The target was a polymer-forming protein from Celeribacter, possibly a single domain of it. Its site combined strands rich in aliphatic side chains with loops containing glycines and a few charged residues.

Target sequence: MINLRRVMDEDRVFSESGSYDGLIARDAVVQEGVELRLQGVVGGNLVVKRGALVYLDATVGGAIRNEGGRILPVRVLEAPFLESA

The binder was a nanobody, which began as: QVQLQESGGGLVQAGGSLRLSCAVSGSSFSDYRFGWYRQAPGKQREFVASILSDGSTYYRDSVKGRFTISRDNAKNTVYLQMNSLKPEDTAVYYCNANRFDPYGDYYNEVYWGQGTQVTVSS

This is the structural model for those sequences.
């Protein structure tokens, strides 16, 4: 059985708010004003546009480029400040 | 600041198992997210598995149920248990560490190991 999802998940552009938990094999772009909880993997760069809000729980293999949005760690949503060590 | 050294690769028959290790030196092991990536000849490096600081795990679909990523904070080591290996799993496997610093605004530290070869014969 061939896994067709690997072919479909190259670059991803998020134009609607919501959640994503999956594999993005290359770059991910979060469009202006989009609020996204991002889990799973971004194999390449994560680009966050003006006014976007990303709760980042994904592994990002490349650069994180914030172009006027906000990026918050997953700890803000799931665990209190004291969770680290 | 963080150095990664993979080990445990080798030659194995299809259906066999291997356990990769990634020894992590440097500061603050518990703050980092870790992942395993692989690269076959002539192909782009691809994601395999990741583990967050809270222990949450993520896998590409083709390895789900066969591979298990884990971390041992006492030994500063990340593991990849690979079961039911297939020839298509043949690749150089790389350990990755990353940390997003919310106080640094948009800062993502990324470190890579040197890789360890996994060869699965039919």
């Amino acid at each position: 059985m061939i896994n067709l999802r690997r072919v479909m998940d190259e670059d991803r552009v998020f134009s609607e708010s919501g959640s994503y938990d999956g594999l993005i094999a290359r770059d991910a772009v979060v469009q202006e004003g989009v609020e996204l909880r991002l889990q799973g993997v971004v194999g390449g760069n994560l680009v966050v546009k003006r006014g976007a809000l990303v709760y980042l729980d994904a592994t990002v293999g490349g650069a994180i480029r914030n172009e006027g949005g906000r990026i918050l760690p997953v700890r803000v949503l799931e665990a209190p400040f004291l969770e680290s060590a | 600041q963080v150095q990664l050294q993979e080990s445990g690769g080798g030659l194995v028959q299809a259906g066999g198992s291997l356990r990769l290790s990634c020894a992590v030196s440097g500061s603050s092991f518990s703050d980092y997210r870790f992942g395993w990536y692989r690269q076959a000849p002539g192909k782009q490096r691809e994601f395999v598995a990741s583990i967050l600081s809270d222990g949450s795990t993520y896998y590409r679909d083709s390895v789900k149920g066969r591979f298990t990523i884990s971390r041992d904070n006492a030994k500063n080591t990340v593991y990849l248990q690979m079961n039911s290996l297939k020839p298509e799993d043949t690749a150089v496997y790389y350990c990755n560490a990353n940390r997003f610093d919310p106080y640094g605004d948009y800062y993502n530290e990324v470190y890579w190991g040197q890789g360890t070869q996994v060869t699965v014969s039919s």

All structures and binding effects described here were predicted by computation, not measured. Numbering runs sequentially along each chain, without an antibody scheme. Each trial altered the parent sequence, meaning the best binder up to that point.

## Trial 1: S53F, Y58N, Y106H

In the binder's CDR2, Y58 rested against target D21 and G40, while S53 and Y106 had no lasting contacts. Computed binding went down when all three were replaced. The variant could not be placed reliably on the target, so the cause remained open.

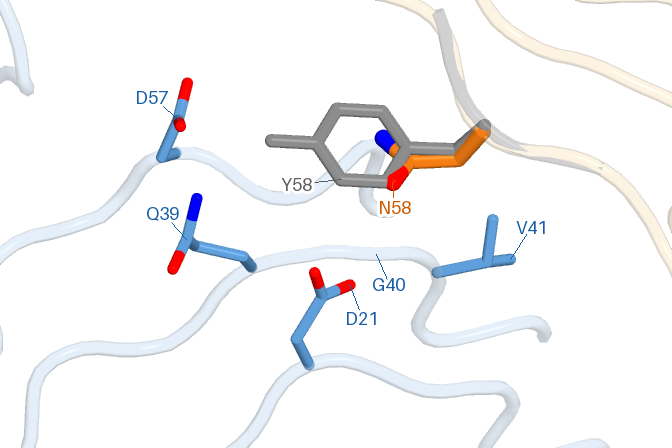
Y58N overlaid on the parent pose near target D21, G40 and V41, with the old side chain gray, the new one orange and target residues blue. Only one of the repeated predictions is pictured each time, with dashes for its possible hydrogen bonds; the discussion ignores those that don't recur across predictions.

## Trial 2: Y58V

···

## WORK INSTRUCTION
Leaving every picture aside, transcribe exactly the lines from the one that contains "In the binder's" through the final line of the listing above, inclusive.

## RESULT OF THIS TASK
In the binder's CDR2, Y58 rested against target D21 and G40, while S53 and Y106 had no lasting contacts. Computed binding went down when all three were replaced. The variant could not be placed reliably on the target, so the cause remained open.

Y58N overlaid on the parent pose near target D21, G40 and V41, with the old side chain gray, the new one orange and target residues blue. Only one of the repeated predictions is pictured each time, with dashes for its possible hydrogen bonds; the discussion ignores those that don't recur across predictions.

## Trial 2: Y58V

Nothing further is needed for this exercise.